На несколько секунд Жаров завис, мысленно пробегая по будущему разговору с президентом, но быстро вернулся в действительность.
– Тебе все ясно? Вопросы есть?
В ответ на обращение руководителя Василенко лишь показал сжатые до боли кулаки и безмолвно кивнул головой.
– Тогда поехали…
США. Вашингтон. Белый дом.
Немногочисленная делегация высокопоставленных представителей НАСА через нескольких минут после начала доклада испытала на себе праведный гнев американской администрации. Солидные ученые мужи, имеющие множество наград и регалий, подобно провинившимся после плохо сданного экзамена школьникам, понуро стояли и молчали перед высшим руководством своей страны.
Самые болезненные и душещипательные эмоции уже прошли. Первая новость о том, что очень скоро их родная планета подвергнется самому тяжелому за всю историю человечества испытанию, ударила каждого из присутствующих по-своему…

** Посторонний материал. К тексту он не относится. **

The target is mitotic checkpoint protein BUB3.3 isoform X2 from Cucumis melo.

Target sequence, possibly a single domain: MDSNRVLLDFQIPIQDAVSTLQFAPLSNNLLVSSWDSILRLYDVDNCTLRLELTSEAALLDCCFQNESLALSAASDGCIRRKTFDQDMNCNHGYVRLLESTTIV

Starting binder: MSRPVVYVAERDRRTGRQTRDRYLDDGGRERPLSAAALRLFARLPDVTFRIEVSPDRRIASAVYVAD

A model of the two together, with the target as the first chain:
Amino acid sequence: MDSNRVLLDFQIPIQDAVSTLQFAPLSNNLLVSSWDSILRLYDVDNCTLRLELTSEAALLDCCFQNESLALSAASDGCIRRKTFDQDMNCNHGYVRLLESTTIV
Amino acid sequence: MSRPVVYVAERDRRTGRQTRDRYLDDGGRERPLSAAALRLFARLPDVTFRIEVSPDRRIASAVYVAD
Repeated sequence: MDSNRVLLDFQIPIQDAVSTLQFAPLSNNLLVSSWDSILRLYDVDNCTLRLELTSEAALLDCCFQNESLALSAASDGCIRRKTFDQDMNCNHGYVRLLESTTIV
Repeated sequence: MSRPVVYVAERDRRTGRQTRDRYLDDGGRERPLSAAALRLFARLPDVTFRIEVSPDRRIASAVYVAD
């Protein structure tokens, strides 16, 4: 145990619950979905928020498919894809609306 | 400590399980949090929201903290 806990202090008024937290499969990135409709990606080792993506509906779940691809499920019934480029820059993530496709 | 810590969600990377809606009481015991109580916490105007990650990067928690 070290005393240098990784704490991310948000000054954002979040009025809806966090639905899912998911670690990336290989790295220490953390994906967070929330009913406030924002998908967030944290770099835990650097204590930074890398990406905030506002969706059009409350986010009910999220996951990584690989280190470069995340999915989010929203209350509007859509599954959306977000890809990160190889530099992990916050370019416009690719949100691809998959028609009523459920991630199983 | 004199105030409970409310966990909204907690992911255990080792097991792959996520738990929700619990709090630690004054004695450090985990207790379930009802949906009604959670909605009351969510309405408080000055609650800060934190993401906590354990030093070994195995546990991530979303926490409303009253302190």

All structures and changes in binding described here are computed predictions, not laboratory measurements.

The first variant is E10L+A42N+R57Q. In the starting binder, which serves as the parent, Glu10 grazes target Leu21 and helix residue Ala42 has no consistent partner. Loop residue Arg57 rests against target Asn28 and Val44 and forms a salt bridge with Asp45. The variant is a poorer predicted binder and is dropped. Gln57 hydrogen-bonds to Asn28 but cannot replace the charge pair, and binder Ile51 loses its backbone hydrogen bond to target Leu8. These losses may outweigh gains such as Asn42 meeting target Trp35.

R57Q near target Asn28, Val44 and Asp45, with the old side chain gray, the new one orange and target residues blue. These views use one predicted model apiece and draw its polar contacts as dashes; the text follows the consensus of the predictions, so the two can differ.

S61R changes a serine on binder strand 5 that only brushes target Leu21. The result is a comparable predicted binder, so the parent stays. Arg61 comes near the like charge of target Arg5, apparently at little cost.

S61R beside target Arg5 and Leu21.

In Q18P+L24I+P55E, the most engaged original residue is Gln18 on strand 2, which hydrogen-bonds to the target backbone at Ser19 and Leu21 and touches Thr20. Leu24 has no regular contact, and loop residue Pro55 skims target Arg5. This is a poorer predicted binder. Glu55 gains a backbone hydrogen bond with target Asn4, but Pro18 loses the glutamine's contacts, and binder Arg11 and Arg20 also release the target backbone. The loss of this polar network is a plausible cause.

Президент принял ее очень достойно и хладнокровно, без видимой потери самоконтроля. Как истинный военный, имеющий настоящий боевой опыт, спокойно и без излишних переживаний отреагировал на небывалое известие и министр обороны. Лишь вице-президент возбужденно ходил по кабинету взад и вперед, безудержно ругаясь и исступленно матерясь. Его глаза злобно сверкали неприкрытой яростью, а в уголках рта начала некрасиво собираться пена. В одном из особо острых порывов собственного страха он исступленно схватил с президентского стола небольшую статуэтку Авраама Линкольна и попытался швырнуть ее в кого-то из представителей НАСА. К счастью, рядом с ним в этот момент стоял начальник службы безопасности. Секунда… – и хлипкая рука вице-президента оказалась зажата в могучем хвате главного президентского телохранителя. Понадобилось не менее трех минут, прежде чем накал страстей сбавил свой градус и атмосфера в кабинете стала приемлемой для продолжения разговора.